Exercise materials –
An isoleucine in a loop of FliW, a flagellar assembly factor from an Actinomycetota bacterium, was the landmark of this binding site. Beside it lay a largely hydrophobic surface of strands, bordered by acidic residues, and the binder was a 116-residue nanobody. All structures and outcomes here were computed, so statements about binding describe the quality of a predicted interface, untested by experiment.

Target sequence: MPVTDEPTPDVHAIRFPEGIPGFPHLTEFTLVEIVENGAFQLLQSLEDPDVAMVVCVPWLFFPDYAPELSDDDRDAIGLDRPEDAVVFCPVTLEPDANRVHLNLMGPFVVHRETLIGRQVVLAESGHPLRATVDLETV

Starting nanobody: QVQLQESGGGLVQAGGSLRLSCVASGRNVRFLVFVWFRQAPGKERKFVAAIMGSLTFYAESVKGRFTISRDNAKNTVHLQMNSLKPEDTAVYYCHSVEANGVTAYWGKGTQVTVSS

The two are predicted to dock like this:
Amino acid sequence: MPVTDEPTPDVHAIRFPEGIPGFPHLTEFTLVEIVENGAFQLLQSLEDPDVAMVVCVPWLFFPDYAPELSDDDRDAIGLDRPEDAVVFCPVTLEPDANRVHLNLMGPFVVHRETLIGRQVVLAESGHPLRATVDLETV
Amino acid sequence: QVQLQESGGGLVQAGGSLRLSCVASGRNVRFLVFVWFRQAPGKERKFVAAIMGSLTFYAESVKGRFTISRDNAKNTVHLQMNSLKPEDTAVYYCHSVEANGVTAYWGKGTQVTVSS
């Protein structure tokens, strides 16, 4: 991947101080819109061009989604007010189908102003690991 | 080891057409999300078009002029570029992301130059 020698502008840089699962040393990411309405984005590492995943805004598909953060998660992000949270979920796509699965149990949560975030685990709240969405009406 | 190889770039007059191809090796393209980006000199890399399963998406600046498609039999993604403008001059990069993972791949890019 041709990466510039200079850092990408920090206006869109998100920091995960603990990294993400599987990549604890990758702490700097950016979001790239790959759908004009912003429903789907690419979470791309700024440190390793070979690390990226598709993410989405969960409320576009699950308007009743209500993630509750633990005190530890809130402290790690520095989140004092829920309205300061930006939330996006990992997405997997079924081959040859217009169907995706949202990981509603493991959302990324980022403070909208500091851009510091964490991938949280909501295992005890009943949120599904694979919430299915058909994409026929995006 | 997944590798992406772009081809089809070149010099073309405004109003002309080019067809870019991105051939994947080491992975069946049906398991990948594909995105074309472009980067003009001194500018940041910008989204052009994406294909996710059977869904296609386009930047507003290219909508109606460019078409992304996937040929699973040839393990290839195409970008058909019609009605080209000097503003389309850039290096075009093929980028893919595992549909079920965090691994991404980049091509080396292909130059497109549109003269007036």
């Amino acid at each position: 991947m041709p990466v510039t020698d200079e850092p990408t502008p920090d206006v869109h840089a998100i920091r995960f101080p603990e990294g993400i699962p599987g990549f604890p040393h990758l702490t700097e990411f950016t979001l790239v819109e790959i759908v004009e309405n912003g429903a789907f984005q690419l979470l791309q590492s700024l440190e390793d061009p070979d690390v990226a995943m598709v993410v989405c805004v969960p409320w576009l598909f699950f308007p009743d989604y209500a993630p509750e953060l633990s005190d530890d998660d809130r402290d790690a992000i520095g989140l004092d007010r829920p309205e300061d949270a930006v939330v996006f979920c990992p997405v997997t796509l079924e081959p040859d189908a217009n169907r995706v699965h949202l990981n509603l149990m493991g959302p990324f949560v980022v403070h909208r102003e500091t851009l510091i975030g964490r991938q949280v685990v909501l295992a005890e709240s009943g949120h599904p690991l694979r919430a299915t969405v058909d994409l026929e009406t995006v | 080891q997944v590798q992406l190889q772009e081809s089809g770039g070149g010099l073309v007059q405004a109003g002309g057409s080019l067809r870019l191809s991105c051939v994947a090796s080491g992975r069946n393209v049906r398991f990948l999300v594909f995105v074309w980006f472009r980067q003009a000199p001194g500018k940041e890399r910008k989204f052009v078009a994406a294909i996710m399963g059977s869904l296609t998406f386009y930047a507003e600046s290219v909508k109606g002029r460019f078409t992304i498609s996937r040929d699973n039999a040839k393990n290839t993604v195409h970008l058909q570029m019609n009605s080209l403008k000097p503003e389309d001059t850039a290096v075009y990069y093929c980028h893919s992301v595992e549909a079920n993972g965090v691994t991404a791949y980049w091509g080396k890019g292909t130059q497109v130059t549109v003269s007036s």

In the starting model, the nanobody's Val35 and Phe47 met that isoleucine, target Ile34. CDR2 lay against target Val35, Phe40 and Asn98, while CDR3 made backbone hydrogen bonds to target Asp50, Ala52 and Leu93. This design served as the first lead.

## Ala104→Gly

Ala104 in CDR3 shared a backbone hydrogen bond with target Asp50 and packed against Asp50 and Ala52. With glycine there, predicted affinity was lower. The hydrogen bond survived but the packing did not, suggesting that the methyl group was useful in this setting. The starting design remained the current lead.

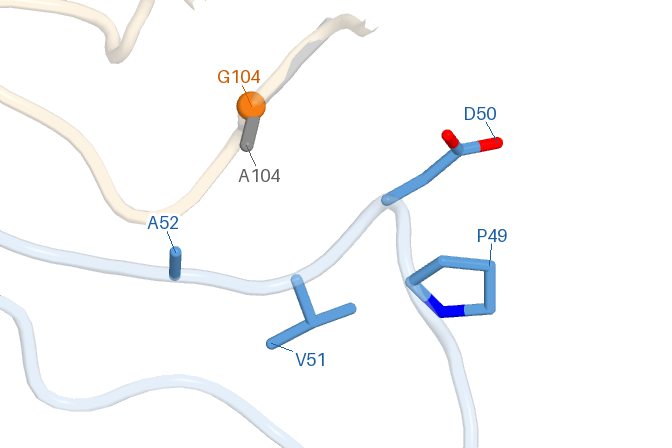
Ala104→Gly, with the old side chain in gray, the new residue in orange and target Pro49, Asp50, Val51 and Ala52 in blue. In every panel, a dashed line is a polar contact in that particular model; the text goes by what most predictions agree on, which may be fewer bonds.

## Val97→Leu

About this task – Give the data above again exactly. Leave the pictures out.

The answer –
An isoleucine in a loop of FliW, a flagellar assembly factor from an Actinomycetota bacterium, was the landmark of this binding site. Beside it lay a largely hydrophobic surface of strands, bordered by acidic residues, and the binder was a 116-residue nanobody. All structures and outcomes here were computed, so statements about binding describe the quality of a predicted interface, untested by experiment.

Target sequence: MPVTDEPTPDVHAIRFPEGIPGFPHLTEFTLVEIVENGAFQLLQSLEDPDVAMVVCVPWLFFPDYAPELSDDDRDAIGLDRPEDAVVFCPVTLEPDANRVHLNLMGPFVVHRETLIGRQVVLAESGHPLRATVDLETV

Starting nanobody: QVQLQESGGGLVQAGGSLRLSCVASGRNVRFLVFVWFRQAPGKERKFVAAIMGSLTFYAESVKGRFTISRDNAKNTVHLQMNSLKPEDTAVYYCHSVEANGVTAYWGKGTQVTVSS

The two are predicted to dock like this:
Amino acid sequence: MPVTDEPTPDVHAIRFPEGIPGFPHLTEFTLVEIVENGAFQLLQSLEDPDVAMVVCVPWLFFPDYAPELSDDDRDAIGLDRPEDAVVFCPVTLEPDANRVHLNLMGPFVVHRETLIGRQVVLAESGHPLRATVDLETV
Amino acid sequence: QVQLQESGGGLVQAGGSLRLSCVASGRNVRFLVFVWFRQAPGKERKFVAAIMGSLTFYAESVKGRFTISRDNAKNTVHLQMNSLKPEDTAVYYCHSVEANGVTAYWGKGTQVTVSS
């Protein structure tokens, strides 16, 4: 991947101080819109061009989604007010189908102003690991 | 080891057409999300078009002029570029992301130059 020698502008840089699962040393990411309405984005590492995943805004598909953060998660992000949270979920796509699965149990949560975030685990709240969405009406 | 190889770039007059191809090796393209980006000199890399399963998406600046498609039999993604403008001059990069993972791949890019 041709990466510039200079850092990408920090206006869109998100920091995960603990990294993400599987990549604890990758702490700097950016979001790239790959759908004009912003429903789907690419979470791309700024440190390793070979690390990226598709993410989405969960409320576009699950308007009743209500993630509750633990005190530890809130402290790690520095989140004092829920309205300061930006939330996006990992997405997997079924081959040859217009169907995706949202990981509603493991959302990324980022403070909208500091851009510091964490991938949280909501295992005890009943949120599904694979919430299915058909994409026929995006 | 997944590798992406772009081809089809070149010099073309405004109003002309080019067809870019991105051939994947080491992975069946049906398991990948594909995105074309472009980067003009001194500018940041910008989204052009994406294909996710059977869904296609386009930047507003290219909508109606460019078409992304996937040929699973040839393990290839195409970008058909019609009605080209000097503003389309850039290096075009093929980028893919595992549909079920965090691994991404980049091509080396292909130059497109549109003269007036």
């Amino acid at each position: 991947m041709p990466v510039t020698d200079e850092p990408t502008p920090d206006v869109h840089a998100i920091r995960f101080p603990e990294g993400i699962p599987g990549f604890p040393h990758l702490t700097e990411f950016t979001l790239v819109e790959i759908v004009e309405n912003g429903a789907f984005q690419l979470l791309q590492s700024l440190e390793d061009p070979d690390v990226a995943m598709v993410v989405c805004v969960p409320w576009l598909f699950f308007p009743d989604y209500a993630p509750e953060l633990s005190d530890d998660d809130r402290d790690a992000i520095g989140l004092d007010r829920p309205e300061d949270a930006v939330v996006f979920c990992p997405v997997t796509l079924e081959p040859d189908a217009n169907r995706v699965h949202l990981n509603l149990m493991g959302p990324f949560v980022v403070h909208r102003e500091t851009l510091i975030g964490r991938q949280v685990v909501l295992a005890e709240s009943g949120h599904p690991l694979r919430a299915t969405v058909d994409l026929e009406t995006v | 080891q997944v590798q992406l190889q772009e081809s089809g770039g070149g010099l073309v007059q405004a109003g002309g057409s080019l067809r870019l191809s991105c051939v994947a090796s080491g992975r069946n393209v049906r398991f990948l999300v594909f995105v074309w980006f472009r980067q003009a000199p001194g500018k940041e890399r910008k989204f052009v078009a994406a294909i996710m399963g059977s869904l296609t998406f386009y930047a507003e600046s290219v909508k109606g002029r460019f078409t992304i498609s996937r040929d699973n039999a040839k393990n290839t993604v195409h970008l058909q570029m019609n009605s080209l403008k000097p503003e389309d001059t850039a290096v075009y990069y093929c980028h893919s992301v595992e549909a079920n993972g965090v691994t991404a791949y980049w091509g080396k890019g292909t130059q497109v130059t549109v003269s007036s």

In the starting model, the nanobody's Val35 and Phe47 met that isoleucine, target Ile34. CDR2 lay against target Val35, Phe40 and Asn98, while CDR3 made backbone hydrogen bonds to target Asp50, Ala52 and Leu93. This design served as the first lead.

## Ala104→Gly

Ala104 in CDR3 shared a backbone hydrogen bond with target Asp50 and packed against Asp50 and Ala52. With glycine there, predicted affinity was lower. The hydrogen bond survived but the packing did not, suggesting that the methyl group was useful in this setting. The starting design remained the current lead.

Ala104→Gly, with the old side chain in gray, the new residue in orange and target Pro49, Asp50, Val51 and Ala52 in blue. In every panel, a dashed line is a polar contact in that particular model; the text goes by what most predictions agree on, which may be fewer bonds.

## Val97→Leu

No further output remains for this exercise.